* Study material:
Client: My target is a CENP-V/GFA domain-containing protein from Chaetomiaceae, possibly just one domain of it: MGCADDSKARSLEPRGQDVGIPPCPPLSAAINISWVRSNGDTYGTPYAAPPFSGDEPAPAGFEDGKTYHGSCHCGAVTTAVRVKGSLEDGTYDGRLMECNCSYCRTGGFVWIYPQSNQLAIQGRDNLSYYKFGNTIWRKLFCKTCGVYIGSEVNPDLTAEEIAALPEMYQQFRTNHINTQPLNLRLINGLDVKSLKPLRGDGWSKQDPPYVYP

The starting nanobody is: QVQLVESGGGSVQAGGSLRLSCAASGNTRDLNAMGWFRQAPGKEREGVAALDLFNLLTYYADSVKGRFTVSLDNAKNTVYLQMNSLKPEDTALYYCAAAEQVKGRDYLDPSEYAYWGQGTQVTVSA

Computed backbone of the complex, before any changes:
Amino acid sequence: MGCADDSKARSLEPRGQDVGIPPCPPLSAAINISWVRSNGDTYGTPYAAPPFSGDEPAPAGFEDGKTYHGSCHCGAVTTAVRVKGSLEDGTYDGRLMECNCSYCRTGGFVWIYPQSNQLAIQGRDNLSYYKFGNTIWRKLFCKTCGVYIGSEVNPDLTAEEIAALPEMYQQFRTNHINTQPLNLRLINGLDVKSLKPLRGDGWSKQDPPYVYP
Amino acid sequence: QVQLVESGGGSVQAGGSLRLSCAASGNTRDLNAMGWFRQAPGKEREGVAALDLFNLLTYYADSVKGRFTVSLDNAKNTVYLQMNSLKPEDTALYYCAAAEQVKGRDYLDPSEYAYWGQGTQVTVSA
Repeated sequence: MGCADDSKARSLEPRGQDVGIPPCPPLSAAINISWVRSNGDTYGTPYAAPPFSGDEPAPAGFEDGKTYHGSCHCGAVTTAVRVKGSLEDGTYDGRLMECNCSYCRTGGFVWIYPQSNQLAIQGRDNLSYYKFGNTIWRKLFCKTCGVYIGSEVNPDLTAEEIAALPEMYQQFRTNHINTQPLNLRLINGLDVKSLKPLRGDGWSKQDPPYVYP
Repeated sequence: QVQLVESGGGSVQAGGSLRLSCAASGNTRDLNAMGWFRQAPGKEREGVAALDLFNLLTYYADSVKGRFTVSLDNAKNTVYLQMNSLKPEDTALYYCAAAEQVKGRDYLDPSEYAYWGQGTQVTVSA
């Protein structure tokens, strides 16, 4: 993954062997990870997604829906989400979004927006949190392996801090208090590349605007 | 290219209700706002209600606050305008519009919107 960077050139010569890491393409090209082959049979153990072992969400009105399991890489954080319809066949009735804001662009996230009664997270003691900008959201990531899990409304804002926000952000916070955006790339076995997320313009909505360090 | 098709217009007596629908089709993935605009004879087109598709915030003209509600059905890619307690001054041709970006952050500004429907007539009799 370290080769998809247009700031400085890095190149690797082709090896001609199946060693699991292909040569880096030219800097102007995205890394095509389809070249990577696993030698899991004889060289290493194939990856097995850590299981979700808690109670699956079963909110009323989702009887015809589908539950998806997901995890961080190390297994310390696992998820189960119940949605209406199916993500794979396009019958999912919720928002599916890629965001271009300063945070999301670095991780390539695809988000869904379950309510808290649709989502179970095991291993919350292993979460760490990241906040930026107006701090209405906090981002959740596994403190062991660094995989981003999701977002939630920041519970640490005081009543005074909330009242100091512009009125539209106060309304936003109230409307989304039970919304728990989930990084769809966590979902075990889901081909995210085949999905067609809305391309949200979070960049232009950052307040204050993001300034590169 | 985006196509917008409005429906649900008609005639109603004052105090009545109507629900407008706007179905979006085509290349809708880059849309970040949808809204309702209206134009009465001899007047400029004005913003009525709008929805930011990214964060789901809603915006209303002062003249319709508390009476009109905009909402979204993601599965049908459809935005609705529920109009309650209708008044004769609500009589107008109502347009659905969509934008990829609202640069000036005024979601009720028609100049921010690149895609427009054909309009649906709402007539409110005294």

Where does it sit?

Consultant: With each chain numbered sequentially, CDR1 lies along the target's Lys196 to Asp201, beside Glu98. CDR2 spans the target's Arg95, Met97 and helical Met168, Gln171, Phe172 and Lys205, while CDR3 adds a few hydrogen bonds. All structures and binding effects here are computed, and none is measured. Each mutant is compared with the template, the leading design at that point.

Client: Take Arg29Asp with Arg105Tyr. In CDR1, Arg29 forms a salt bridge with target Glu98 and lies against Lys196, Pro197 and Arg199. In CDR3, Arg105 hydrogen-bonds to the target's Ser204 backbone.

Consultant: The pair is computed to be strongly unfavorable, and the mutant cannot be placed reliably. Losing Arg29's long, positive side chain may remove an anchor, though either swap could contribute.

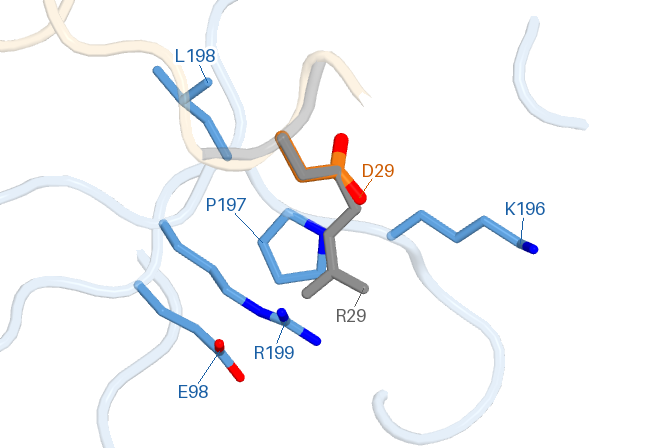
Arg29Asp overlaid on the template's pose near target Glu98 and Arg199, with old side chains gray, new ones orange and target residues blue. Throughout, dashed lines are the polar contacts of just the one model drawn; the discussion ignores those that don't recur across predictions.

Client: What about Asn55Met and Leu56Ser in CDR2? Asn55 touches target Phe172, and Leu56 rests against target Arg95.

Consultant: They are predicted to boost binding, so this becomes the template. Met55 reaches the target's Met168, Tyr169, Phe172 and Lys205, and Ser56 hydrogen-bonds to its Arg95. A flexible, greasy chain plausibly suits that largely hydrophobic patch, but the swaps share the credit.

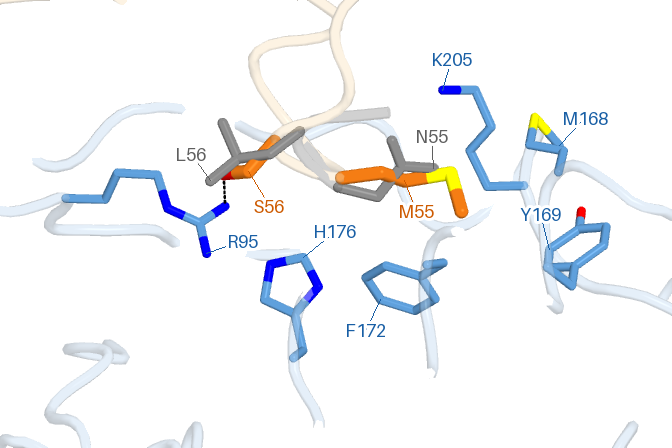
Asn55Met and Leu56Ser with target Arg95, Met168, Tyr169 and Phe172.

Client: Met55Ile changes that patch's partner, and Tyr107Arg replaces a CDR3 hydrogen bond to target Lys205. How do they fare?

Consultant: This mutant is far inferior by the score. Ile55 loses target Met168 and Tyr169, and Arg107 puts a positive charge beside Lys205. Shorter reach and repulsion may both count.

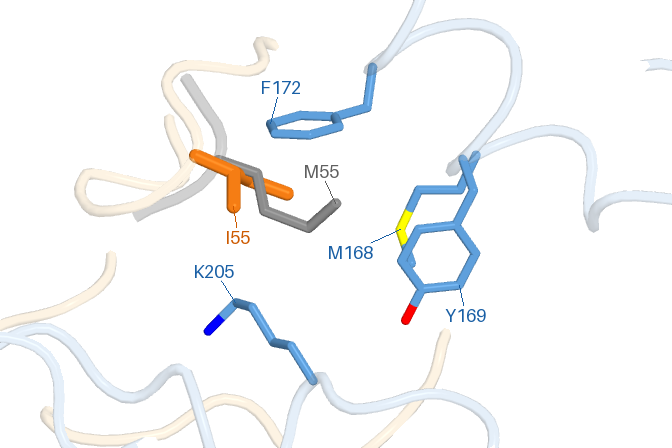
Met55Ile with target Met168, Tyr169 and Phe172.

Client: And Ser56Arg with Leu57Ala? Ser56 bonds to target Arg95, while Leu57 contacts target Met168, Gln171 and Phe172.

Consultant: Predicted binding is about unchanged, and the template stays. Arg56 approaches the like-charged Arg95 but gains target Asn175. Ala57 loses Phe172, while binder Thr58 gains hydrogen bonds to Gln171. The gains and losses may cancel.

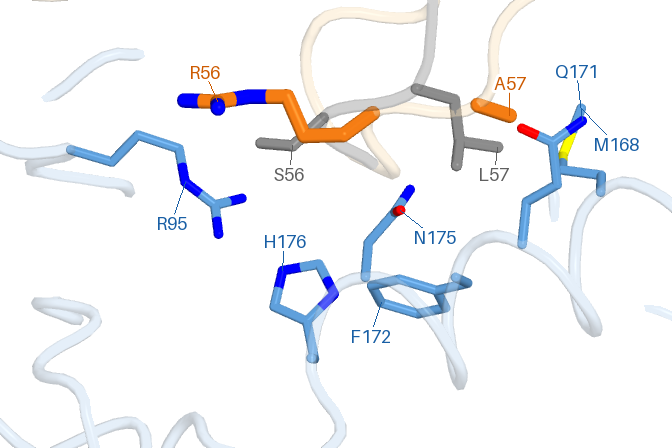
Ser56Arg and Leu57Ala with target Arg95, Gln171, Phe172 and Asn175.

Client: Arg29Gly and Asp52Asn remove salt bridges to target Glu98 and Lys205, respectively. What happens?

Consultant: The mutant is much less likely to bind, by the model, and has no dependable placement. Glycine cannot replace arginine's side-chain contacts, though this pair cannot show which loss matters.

* Exercise: If a line of the entries holds the word "salt", copy it out.

* Answer section:
Client: Take Arg29Asp with Arg105Tyr. In CDR1, Arg29 forms a salt bridge with target Glu98 and lies against Lys196, Pro197 and Arg199. In CDR3, Arg105 hydrogen-bonds to the target's Ser204 backbone.
Client: Arg29Gly and Asp52Asn remove salt bridges to target Glu98 and Lys205, respectively. What happens?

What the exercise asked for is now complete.